▸ Items from a dataset:
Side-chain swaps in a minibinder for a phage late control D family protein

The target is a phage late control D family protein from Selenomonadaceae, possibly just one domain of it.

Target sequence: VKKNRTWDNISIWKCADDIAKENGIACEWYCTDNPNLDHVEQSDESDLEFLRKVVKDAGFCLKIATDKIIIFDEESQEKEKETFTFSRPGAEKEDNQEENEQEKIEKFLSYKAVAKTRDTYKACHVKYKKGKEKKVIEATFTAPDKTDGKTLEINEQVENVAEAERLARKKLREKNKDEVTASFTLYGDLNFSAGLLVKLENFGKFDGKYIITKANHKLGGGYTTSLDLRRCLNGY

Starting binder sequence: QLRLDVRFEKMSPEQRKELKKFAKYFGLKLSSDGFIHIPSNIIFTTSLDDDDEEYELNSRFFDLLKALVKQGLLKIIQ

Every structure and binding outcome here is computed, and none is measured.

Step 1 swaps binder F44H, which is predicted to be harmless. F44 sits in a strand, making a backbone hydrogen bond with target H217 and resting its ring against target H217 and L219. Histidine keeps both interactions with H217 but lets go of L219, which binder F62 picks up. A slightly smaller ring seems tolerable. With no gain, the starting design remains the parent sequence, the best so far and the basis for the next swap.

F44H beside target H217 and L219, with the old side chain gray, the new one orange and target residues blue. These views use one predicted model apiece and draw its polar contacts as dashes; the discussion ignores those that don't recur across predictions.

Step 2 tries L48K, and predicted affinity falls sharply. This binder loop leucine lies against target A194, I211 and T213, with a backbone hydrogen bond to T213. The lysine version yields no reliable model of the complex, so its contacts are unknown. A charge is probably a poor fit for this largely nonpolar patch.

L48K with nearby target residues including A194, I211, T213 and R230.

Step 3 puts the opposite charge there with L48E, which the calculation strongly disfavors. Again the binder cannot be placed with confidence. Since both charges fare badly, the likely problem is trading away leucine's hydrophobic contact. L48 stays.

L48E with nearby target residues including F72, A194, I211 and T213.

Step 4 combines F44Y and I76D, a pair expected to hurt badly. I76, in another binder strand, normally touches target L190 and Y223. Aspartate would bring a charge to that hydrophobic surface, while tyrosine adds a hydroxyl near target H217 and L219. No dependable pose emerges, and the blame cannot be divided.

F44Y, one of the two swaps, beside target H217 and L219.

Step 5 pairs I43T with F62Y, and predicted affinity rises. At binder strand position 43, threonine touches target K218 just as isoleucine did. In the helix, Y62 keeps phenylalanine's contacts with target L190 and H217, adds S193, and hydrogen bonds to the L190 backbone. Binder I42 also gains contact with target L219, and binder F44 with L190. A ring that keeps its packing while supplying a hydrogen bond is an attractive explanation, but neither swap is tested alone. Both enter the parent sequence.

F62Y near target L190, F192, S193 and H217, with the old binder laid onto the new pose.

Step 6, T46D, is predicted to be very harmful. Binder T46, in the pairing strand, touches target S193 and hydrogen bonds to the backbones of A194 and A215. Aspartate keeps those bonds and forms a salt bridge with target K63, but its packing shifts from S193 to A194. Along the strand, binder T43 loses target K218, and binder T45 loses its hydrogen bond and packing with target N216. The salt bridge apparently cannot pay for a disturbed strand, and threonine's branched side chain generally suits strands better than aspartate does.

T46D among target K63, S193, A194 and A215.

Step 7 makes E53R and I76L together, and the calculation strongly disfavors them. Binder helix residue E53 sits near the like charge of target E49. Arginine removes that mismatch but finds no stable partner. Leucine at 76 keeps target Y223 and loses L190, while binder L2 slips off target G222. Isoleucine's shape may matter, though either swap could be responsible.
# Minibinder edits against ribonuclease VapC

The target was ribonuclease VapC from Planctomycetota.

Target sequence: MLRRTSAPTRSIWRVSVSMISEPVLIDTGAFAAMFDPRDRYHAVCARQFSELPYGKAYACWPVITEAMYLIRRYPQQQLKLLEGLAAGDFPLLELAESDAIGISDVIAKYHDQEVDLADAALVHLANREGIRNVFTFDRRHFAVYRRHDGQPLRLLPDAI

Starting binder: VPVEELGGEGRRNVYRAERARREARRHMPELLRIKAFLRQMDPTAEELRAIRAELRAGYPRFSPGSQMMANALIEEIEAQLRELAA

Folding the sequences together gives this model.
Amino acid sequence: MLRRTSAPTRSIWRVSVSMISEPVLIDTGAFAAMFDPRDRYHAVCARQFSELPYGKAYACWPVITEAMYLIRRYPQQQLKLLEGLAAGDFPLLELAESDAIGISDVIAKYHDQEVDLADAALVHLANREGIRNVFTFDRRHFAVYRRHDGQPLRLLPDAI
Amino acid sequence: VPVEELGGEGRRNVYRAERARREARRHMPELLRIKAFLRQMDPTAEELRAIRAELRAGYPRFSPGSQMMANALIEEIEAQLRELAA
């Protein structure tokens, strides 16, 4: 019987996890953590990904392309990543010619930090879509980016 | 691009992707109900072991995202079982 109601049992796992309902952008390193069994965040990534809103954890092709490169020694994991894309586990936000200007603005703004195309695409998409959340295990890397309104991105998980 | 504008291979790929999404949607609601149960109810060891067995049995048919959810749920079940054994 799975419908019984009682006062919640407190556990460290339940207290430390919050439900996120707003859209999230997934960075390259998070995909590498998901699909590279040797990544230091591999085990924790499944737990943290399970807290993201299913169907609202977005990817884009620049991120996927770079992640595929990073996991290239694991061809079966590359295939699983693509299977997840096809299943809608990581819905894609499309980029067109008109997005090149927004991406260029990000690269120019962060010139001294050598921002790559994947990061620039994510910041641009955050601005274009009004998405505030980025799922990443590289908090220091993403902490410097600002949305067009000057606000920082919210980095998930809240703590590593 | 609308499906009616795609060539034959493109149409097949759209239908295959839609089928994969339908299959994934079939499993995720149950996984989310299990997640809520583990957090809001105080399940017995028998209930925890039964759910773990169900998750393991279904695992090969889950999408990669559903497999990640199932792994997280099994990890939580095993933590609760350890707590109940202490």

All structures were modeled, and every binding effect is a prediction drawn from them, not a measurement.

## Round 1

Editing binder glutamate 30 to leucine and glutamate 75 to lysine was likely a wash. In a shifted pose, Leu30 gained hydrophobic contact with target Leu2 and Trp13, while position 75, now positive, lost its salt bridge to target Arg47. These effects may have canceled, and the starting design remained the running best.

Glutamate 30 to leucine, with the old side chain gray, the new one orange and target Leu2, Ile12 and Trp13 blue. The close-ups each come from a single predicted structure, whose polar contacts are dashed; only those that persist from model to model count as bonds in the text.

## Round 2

▸ Task directions: Restate the whole set of entries exactly.

▸ Exercise output:
Side-chain swaps in a minibinder for a phage late control D family protein

The target is a phage late control D family protein from Selenomonadaceae, possibly just one domain of it.

Target sequence: VKKNRTWDNISIWKCADDIAKENGIACEWYCTDNPNLDHVEQSDESDLEFLRKVVKDAGFCLKIATDKIIIFDEESQEKEKETFTFSRPGAEKEDNQEENEQEKIEKFLSYKAVAKTRDTYKACHVKYKKGKEKKVIEATFTAPDKTDGKTLEINEQVENVAEAERLARKKLREKNKDEVTASFTLYGDLNFSAGLLVKLENFGKFDGKYIITKANHKLGGGYTTSLDLRRCLNGY

Starting binder sequence: QLRLDVRFEKMSPEQRKELKKFAKYFGLKLSSDGFIHIPSNIIFTTSLDDDDEEYELNSRFFDLLKALVKQGLLKIIQ

Every structure and binding outcome here is computed, and none is measured.

Step 1 swaps binder F44H, which is predicted to be harmless. F44 sits in a strand, making a backbone hydrogen bond with target H217 and resting its ring against target H217 and L219. Histidine keeps both interactions with H217 but lets go of L219, which binder F62 picks up. A slightly smaller ring seems tolerable. With no gain, the starting design remains the parent sequence, the best so far and the basis for the next swap.

F44H beside target H217 and L219, with the old side chain gray, the new one orange and target residues blue. These views use one predicted model apiece and draw its polar contacts as dashes; the discussion ignores those that don't recur across predictions.

Step 2 tries L48K, and predicted affinity falls sharply. This binder loop leucine lies against target A194, I211 and T213, with a backbone hydrogen bond to T213. The lysine version yields no reliable model of the complex, so its contacts are unknown. A charge is probably a poor fit for this largely nonpolar patch.

L48K with nearby target residues including A194, I211, T213 and R230.

Step 3 puts the opposite charge there with L48E, which the calculation strongly disfavors. Again the binder cannot be placed with confidence. Since both charges fare badly, the likely problem is trading away leucine's hydrophobic contact. L48 stays.

L48E with nearby target residues including F72, A194, I211 and T213.

Step 4 combines F44Y and I76D, a pair expected to hurt badly. I76, in another binder strand, normally touches target L190 and Y223. Aspartate would bring a charge to that hydrophobic surface, while tyrosine adds a hydroxyl near target H217 and L219. No dependable pose emerges, and the blame cannot be divided.

F44Y, one of the two swaps, beside target H217 and L219.

Step 5 pairs I43T with F62Y, and predicted affinity rises. At binder strand position 43, threonine touches target K218 just as isoleucine did. In the helix, Y62 keeps phenylalanine's contacts with target L190 and H217, adds S193, and hydrogen bonds to the L190 backbone. Binder I42 also gains contact with target L219, and binder F44 with L190. A ring that keeps its packing while supplying a hydrogen bond is an attractive explanation, but neither swap is tested alone. Both enter the parent sequence.

F62Y near target L190, F192, S193 and H217, with the old binder laid onto the new pose.

Step 6, T46D, is predicted to be very harmful. Binder T46, in the pairing strand, touches target S193 and hydrogen bonds to the backbones of A194 and A215. Aspartate keeps those bonds and forms a salt bridge with target K63, but its packing shifts from S193 to A194. Along the strand, binder T43 loses target K218, and binder T45 loses its hydrogen bond and packing with target N216. The salt bridge apparently cannot pay for a disturbed strand, and threonine's branched side chain generally suits strands better than aspartate does.

T46D among target K63, S193, A194 and A215.

Step 7 makes E53R and I76L together, and the calculation strongly disfavors them. Binder helix residue E53 sits near the like charge of target E49. Arginine removes that mismatch but finds no stable partner. Leucine at 76 keeps target Y223 and loses L190, while binder L2 slips off target G222. Isoleucine's shape may matter, though either swap could be responsible.
# Minibinder edits against ribonuclease VapC

The target was ribonuclease VapC from Planctomycetota.

Target sequence: MLRRTSAPTRSIWRVSVSMISEPVLIDTGAFAAMFDPRDRYHAVCARQFSELPYGKAYACWPVITEAMYLIRRYPQQQLKLLEGLAAGDFPLLELAESDAIGISDVIAKYHDQEVDLADAALVHLANREGIRNVFTFDRRHFAVYRRHDGQPLRLLPDAI

Starting binder: VPVEELGGEGRRNVYRAERARREARRHMPELLRIKAFLRQMDPTAEELRAIRAELRAGYPRFSPGSQMMANALIEEIEAQLRELAA

Folding the sequences together gives this model.
Amino acid sequence: MLRRTSAPTRSIWRVSVSMISEPVLIDTGAFAAMFDPRDRYHAVCARQFSELPYGKAYACWPVITEAMYLIRRYPQQQLKLLEGLAAGDFPLLELAESDAIGISDVIAKYHDQEVDLADAALVHLANREGIRNVFTFDRRHFAVYRRHDGQPLRLLPDAI
Amino acid sequence: VPVEELGGEGRRNVYRAERARREARRHMPELLRIKAFLRQMDPTAEELRAIRAELRAGYPRFSPGSQMMANALIEEIEAQLRELAA
């Protein structure tokens, strides 16, 4: 019987996890953590990904392309990543010619930090879509980016 | 691009992707109900072991995202079982 109601049992796992309902952008390193069994965040990534809103954890092709490169020694994991894309586990936000200007603005703004195309695409998409959340295990890397309104991105998980 | 504008291979790929999404949607609601149960109810060891067995049995048919959810749920079940054994 799975419908019984009682006062919640407190556990460290339940207290430390919050439900996120707003859209999230997934960075390259998070995909590498998901699909590279040797990544230091591999085990924790499944737990943290399970807290993201299913169907609202977005990817884009620049991120996927770079992640595929990073996991290239694991061809079966590359295939699983693509299977997840096809299943809608990581819905894609499309980029067109008109997005090149927004991406260029990000690269120019962060010139001294050598921002790559994947990061620039994510910041641009955050601005274009009004998405505030980025799922990443590289908090220091993403902490410097600002949305067009000057606000920082919210980095998930809240703590590593 | 609308499906009616795609060539034959493109149409097949759209239908295959839609089928994969339908299959994934079939499993995720149950996984989310299990997640809520583990957090809001105080399940017995028998209930925890039964759910773990169900998750393991279904695992090969889950999408990669559903497999990640199932792994997280099994990890939580095993933590609760350890707590109940202490």

All structures were modeled, and every binding effect is a prediction drawn from them, not a measurement.

## Round 1

Editing binder glutamate 30 to leucine and glutamate 75 to lysine was likely a wash. In a shifted pose, Leu30 gained hydrophobic contact with target Leu2 and Trp13, while position 75, now positive, lost its salt bridge to target Arg47. These effects may have canceled, and the starting design remained the running best.

Glutamate 30 to leucine, with the old side chain gray, the new one orange and target Leu2, Ile12 and Trp13 blue. The close-ups each come from a single predicted structure, whose polar contacts are dashed; only those that persist from model to model count as bonds in the text.

## Round 2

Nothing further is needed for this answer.